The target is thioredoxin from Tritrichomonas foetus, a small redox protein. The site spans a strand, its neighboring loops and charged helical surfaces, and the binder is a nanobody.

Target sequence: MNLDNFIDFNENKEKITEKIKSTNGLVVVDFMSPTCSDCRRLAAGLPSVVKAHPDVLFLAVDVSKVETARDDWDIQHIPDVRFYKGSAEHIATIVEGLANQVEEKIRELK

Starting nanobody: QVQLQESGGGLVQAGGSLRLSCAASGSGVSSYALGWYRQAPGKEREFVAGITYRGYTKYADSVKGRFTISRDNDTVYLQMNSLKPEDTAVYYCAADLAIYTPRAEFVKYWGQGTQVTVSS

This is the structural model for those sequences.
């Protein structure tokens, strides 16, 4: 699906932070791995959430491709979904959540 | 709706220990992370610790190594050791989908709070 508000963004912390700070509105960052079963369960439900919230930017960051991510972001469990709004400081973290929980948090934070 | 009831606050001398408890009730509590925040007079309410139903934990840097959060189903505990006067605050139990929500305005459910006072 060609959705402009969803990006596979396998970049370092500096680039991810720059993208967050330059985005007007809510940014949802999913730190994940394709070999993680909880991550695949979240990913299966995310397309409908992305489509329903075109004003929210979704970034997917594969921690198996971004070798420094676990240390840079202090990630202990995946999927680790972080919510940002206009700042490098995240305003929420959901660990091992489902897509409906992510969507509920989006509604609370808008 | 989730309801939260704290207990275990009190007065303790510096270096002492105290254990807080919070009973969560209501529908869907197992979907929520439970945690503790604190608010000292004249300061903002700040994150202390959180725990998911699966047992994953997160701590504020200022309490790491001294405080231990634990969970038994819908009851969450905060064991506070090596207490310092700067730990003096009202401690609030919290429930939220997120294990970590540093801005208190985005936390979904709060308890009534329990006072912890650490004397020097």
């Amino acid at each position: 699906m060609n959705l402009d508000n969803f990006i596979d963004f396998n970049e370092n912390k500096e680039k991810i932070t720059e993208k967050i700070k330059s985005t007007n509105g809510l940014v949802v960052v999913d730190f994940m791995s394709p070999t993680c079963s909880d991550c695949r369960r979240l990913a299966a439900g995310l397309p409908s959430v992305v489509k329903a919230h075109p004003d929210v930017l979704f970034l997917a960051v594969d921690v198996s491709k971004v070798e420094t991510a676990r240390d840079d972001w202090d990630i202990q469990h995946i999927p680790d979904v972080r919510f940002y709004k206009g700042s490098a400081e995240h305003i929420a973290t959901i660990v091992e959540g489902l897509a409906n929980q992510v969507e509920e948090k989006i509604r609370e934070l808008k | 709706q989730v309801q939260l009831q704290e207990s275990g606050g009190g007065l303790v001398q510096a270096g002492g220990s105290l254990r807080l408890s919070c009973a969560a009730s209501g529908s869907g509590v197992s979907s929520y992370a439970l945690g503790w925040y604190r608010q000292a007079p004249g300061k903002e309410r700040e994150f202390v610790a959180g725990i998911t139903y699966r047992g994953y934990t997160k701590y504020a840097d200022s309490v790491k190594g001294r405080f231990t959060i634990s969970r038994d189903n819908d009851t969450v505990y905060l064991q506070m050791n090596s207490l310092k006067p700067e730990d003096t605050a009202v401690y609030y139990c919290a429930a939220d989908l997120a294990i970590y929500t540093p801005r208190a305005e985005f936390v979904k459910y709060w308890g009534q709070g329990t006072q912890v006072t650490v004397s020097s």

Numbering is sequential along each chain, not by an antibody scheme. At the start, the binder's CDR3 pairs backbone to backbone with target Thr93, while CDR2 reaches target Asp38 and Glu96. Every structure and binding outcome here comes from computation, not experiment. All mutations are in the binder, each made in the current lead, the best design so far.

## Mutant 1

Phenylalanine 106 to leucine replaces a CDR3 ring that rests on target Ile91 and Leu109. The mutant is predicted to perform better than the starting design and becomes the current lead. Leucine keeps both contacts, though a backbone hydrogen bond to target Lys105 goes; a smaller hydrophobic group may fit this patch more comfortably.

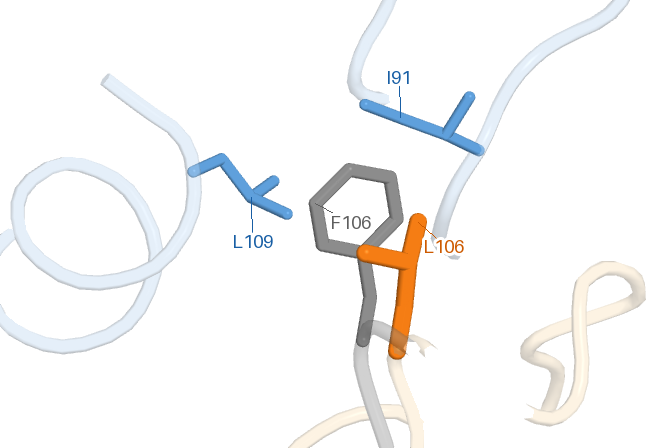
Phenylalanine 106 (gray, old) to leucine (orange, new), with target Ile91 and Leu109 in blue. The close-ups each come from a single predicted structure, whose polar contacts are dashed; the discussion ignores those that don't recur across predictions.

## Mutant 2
● ● ●
**About this exercise:** Give back exactly the lines from the line with "Phenylalanine 106 to" through the end of the records, both included; keep all pictures out.

**Answer section:**
Phenylalanine 106 to leucine replaces a CDR3 ring that rests on target Ile91 and Leu109. The mutant is predicted to perform better than the starting design and becomes the current lead. Leucine keeps both contacts, though a backbone hydrogen bond to target Lys105 goes; a smaller hydrophobic group may fit this patch more comfortably.

Phenylalanine 106 (gray, old) to leucine (orange, new), with target Ile91 and Leu109 in blue. The close-ups each come from a single predicted structure, whose polar contacts are dashed; the discussion ignores those that don't recur across predictions.

## Mutant 2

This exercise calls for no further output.